Please report how many lines in the records below contain the word "left", and give nothing else.

Data shown -
***
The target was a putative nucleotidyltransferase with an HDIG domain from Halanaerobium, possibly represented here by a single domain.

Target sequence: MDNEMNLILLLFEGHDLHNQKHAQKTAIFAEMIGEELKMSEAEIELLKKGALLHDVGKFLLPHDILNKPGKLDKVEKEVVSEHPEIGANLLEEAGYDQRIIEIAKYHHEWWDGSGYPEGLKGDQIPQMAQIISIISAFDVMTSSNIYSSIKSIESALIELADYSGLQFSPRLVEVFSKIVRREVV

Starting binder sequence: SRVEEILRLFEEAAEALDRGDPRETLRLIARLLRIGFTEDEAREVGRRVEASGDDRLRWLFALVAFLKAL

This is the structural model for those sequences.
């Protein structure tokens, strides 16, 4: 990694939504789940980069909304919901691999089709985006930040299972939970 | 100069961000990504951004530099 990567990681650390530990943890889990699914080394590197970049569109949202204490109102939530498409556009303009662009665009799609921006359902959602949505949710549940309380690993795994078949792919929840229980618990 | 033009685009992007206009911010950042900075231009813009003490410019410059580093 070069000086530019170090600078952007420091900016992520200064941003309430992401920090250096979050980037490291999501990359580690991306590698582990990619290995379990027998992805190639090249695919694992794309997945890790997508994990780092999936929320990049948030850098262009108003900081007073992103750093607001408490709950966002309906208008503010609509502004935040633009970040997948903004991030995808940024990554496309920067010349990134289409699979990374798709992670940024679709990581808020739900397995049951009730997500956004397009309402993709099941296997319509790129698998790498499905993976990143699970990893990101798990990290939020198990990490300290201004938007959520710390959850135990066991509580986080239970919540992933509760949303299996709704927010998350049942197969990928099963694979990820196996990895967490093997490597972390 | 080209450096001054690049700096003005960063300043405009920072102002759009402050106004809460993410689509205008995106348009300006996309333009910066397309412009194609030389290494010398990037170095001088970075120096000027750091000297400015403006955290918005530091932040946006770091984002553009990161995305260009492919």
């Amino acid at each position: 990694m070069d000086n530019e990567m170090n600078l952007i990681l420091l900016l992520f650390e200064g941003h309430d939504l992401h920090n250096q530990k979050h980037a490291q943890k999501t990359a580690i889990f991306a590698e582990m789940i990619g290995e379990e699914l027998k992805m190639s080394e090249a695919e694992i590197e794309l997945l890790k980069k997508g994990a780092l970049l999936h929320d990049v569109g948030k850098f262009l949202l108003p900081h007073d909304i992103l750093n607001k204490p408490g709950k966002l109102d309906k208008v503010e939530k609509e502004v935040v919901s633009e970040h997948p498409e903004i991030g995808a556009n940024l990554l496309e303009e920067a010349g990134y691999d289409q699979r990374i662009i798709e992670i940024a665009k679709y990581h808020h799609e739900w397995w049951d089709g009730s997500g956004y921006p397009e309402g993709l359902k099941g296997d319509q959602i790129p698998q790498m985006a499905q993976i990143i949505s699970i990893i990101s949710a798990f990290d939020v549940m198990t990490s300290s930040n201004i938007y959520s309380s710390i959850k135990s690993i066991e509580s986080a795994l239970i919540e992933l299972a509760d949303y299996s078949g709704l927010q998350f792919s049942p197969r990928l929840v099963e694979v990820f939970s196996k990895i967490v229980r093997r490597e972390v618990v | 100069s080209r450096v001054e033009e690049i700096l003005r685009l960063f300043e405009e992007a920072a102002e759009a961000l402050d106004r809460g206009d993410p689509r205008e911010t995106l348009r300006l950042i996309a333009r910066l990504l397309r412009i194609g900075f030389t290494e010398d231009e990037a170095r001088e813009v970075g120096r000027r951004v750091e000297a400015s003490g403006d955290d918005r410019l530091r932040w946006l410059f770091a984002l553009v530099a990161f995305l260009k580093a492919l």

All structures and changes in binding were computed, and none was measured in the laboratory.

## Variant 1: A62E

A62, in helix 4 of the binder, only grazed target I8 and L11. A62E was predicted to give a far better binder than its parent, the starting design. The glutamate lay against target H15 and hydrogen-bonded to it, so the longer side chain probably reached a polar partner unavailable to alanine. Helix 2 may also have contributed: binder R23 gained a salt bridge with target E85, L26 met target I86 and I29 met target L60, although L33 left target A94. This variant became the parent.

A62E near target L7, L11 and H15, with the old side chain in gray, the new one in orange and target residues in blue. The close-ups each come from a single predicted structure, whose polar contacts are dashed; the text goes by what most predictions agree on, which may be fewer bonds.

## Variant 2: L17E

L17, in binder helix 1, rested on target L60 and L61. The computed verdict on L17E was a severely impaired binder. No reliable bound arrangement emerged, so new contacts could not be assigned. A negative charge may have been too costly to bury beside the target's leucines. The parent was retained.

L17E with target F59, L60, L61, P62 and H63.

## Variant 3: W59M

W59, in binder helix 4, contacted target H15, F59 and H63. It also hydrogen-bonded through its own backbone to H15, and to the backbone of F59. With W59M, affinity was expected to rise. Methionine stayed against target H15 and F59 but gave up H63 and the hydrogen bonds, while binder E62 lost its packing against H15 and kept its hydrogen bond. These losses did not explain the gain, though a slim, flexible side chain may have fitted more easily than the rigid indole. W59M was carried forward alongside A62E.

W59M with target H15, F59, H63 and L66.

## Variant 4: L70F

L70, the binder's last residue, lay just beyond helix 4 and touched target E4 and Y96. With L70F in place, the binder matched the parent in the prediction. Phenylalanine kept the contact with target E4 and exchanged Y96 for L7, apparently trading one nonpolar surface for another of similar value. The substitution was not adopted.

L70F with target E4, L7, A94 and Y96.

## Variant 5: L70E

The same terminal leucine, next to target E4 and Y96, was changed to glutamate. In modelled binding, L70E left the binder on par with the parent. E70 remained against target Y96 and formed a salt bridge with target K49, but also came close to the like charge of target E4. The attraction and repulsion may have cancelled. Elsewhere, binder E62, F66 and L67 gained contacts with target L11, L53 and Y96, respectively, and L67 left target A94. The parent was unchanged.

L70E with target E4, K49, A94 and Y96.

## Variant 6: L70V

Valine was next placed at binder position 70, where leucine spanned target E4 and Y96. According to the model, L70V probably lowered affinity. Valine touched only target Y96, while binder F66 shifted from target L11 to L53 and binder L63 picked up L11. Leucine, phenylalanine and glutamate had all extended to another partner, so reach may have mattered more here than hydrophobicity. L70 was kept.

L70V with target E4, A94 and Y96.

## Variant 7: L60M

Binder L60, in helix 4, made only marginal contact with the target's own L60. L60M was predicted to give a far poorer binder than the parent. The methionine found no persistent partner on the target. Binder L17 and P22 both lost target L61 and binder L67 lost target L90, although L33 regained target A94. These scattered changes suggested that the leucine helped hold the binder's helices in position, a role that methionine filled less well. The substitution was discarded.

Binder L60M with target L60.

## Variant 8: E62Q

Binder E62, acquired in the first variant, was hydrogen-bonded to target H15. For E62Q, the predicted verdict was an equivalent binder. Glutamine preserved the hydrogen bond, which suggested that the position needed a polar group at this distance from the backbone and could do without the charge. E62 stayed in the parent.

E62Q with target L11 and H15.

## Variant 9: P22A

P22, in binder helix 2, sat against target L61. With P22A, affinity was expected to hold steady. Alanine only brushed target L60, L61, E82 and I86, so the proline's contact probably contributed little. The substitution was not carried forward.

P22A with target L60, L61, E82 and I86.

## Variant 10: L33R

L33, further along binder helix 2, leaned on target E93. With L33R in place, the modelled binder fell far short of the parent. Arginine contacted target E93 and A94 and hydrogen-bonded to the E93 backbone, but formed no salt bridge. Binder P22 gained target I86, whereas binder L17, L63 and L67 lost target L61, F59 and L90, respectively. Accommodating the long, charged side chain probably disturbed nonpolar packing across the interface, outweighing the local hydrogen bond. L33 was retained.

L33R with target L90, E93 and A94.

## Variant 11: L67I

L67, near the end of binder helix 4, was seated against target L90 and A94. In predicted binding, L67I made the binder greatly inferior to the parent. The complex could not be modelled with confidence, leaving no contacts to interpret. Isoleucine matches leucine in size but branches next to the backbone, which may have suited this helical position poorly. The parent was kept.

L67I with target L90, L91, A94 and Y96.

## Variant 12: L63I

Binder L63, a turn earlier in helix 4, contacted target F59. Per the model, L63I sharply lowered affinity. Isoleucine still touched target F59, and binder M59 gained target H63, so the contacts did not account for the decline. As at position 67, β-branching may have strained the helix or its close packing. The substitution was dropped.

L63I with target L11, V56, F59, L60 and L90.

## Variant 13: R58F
***
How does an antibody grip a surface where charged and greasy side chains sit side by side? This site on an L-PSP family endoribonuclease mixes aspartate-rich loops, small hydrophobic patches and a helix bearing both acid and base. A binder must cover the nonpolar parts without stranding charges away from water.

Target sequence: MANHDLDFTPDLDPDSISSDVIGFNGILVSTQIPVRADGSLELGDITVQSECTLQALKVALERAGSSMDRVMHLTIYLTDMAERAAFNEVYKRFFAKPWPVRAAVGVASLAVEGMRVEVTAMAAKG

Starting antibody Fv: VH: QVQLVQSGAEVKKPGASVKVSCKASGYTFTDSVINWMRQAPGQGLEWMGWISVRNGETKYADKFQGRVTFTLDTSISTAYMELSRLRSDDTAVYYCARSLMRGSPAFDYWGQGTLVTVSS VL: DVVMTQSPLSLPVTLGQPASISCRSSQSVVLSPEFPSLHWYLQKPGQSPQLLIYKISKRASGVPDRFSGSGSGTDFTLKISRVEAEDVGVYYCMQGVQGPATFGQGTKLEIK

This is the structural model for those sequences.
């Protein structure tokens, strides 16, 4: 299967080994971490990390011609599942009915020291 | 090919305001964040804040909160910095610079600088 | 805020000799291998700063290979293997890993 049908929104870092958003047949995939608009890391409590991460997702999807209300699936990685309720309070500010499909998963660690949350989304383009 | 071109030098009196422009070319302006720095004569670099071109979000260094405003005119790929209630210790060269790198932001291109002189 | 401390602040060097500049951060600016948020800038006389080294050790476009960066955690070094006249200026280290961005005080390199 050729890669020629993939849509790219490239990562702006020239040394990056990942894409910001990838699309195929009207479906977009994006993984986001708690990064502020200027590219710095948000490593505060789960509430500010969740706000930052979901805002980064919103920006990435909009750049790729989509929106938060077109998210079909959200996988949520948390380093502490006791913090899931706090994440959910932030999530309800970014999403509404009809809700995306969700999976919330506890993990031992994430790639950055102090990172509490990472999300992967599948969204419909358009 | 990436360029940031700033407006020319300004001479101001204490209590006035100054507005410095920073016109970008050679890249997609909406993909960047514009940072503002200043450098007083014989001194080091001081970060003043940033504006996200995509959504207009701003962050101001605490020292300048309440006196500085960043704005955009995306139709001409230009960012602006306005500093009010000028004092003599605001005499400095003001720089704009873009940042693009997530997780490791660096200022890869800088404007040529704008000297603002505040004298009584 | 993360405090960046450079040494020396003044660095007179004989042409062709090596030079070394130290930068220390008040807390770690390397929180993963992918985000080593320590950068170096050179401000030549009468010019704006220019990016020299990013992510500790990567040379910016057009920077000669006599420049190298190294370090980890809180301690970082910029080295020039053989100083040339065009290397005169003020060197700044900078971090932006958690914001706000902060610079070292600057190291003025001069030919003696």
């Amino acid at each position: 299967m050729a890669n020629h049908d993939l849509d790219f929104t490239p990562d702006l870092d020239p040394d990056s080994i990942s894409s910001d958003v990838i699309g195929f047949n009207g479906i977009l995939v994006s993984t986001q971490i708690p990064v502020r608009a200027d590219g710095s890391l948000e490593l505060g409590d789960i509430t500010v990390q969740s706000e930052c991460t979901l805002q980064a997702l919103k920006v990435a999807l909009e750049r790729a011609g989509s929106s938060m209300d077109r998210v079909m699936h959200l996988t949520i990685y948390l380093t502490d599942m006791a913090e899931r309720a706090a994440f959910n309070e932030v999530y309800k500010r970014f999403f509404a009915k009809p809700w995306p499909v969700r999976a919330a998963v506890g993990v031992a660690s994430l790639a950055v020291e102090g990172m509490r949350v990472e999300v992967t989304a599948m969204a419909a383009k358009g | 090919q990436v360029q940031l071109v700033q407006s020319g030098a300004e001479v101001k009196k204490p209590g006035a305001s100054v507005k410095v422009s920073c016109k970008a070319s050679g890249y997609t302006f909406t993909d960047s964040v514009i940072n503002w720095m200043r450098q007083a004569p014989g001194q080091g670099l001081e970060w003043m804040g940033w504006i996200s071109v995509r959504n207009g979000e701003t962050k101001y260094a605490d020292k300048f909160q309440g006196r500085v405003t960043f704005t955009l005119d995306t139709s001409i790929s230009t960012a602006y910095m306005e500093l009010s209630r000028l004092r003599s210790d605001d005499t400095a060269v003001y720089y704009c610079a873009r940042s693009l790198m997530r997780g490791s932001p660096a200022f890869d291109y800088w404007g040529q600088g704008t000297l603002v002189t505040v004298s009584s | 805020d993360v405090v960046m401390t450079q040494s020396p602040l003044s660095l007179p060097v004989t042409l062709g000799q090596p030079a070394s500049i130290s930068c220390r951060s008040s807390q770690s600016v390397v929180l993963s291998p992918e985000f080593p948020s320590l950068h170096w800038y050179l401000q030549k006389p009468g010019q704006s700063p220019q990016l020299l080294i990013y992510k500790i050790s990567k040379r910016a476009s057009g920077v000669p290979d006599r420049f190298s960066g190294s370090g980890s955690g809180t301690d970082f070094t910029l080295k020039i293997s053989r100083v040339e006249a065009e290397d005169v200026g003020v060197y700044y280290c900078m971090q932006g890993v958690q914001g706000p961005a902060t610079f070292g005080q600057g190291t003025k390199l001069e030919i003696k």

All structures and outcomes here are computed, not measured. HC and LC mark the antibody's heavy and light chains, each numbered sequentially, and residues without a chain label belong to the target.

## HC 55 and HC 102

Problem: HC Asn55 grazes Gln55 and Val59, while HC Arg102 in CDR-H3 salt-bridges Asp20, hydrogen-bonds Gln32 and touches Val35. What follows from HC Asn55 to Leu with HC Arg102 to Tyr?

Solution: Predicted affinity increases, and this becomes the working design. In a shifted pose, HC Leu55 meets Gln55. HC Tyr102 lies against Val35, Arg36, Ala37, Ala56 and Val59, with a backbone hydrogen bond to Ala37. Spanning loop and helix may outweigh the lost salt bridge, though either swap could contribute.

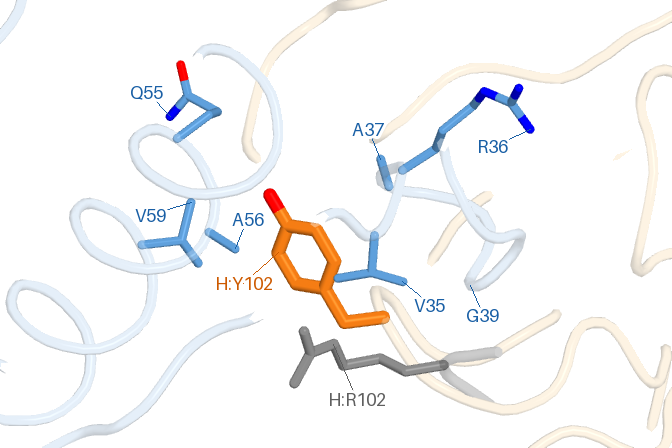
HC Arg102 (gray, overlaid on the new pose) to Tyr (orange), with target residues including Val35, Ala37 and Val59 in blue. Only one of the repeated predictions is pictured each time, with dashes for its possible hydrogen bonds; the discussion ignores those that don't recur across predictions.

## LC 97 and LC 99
***
Task output -
2